Editor’s note: The Writer’s Workshop series was founded by celebrated authors and Williston parents Madeleine Blais P’00, ’04 and Elinor Lipman P’00 in 1998 as an advanced class for aspiring student writers. As part of the course, which focuses on intense writing and literary criticism, four well-established writers visit campus to give public lectures and offer hands-on instruction with students. The following is the into Ms. Blais gave for author George Colt before his talk on Oct. 7.

Photo by Joanna Chattman
Photo by Joanna Chattman

It is an honor to welcome the second writer in the 17th year of our Writer’s Workshop Series here at Williston. As many of you know this series was first dreamed up by a fellow writer parent, novelist at Elinor Lipman, and myself. We wanted to do something special for the school and for the students at Williston, but we wanted it to relate to what we love doing in our own lives, writing and supporting other writers. Now this does not mean we didn’t engage in the usual parent volunteer work—how I remember my days as donut mom at the hockey rink—but this idea seemed a better reflection of some aspect of ourselves. When we made the proposal to Denny Griggs, a lovely man at the end of his directorship of the school, he was 100 percent supportive from the get-go, most importantly acceding to our most brazen request that an academic course accompany this series, a workshop for young writers.
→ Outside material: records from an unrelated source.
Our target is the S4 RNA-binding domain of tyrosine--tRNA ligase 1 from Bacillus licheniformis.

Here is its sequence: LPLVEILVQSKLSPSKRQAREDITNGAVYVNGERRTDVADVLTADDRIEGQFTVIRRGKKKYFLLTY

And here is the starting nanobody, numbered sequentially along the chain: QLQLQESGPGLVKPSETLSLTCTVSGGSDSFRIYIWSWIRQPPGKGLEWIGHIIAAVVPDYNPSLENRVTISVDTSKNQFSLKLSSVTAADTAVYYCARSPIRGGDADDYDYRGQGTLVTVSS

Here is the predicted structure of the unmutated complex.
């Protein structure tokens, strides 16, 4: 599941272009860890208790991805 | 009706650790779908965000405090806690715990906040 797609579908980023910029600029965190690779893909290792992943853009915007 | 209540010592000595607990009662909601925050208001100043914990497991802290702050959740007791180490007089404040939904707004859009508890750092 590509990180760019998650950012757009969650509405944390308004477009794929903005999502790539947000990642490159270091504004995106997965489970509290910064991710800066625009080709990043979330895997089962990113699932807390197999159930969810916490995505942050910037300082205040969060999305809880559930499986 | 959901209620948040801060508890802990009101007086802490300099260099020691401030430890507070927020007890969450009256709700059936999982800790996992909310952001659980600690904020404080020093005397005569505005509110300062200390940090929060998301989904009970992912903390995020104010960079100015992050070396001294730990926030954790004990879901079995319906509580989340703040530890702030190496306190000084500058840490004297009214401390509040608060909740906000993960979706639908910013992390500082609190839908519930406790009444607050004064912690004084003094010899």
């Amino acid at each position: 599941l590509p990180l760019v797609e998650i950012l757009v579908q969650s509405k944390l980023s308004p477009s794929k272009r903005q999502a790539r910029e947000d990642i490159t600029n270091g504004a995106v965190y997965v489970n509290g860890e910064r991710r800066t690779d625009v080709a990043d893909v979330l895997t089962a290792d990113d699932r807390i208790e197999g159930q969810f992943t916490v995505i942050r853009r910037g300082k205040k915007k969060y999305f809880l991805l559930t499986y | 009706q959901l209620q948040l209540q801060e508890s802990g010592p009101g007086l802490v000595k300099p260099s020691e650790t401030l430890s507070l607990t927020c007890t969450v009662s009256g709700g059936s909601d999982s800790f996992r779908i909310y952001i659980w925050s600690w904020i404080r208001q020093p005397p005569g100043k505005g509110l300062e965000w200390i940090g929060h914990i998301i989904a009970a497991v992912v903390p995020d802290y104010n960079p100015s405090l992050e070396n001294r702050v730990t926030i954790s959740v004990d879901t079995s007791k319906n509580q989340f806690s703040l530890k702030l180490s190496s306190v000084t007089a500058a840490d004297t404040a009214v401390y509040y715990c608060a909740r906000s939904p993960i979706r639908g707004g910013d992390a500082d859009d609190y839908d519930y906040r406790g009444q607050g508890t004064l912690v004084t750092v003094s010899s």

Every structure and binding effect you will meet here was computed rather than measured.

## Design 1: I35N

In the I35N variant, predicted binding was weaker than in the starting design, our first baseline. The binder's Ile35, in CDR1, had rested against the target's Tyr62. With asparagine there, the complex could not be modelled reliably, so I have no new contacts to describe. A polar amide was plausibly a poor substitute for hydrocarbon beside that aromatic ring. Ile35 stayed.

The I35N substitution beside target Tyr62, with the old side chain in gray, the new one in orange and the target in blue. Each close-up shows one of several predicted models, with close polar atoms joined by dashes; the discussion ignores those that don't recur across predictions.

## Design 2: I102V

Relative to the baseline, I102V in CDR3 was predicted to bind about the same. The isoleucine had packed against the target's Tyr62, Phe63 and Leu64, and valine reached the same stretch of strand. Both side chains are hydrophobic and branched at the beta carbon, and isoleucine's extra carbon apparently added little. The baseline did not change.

As far as I know this is the only course of its kind taught at any independent school in the nation. Plenty of schools teach writing and plenty of schools host guest authors from time to time, but it is rare indeed to build a writing course around a public talk by a visiting writer followed by a visit to the classroom so students who have read his or her work can have a spirited exchange.

Tonight’s author, George Colt, is yet another luminary in our all-star lineup.

He is the author of three books, November of the Soul, The Big House, and Brothers.

An amazing book on a difficult subject, depression and suicide, November of the Soul (the phrase comes from Melville) received great reviews. From the Boston Globe:

“Imagine a book about a forbidden subject at once so matter-of-fact and thorough that it could be the perfect catalo and as sure-footed and moving as a good novel. This is what George Colt has given us.”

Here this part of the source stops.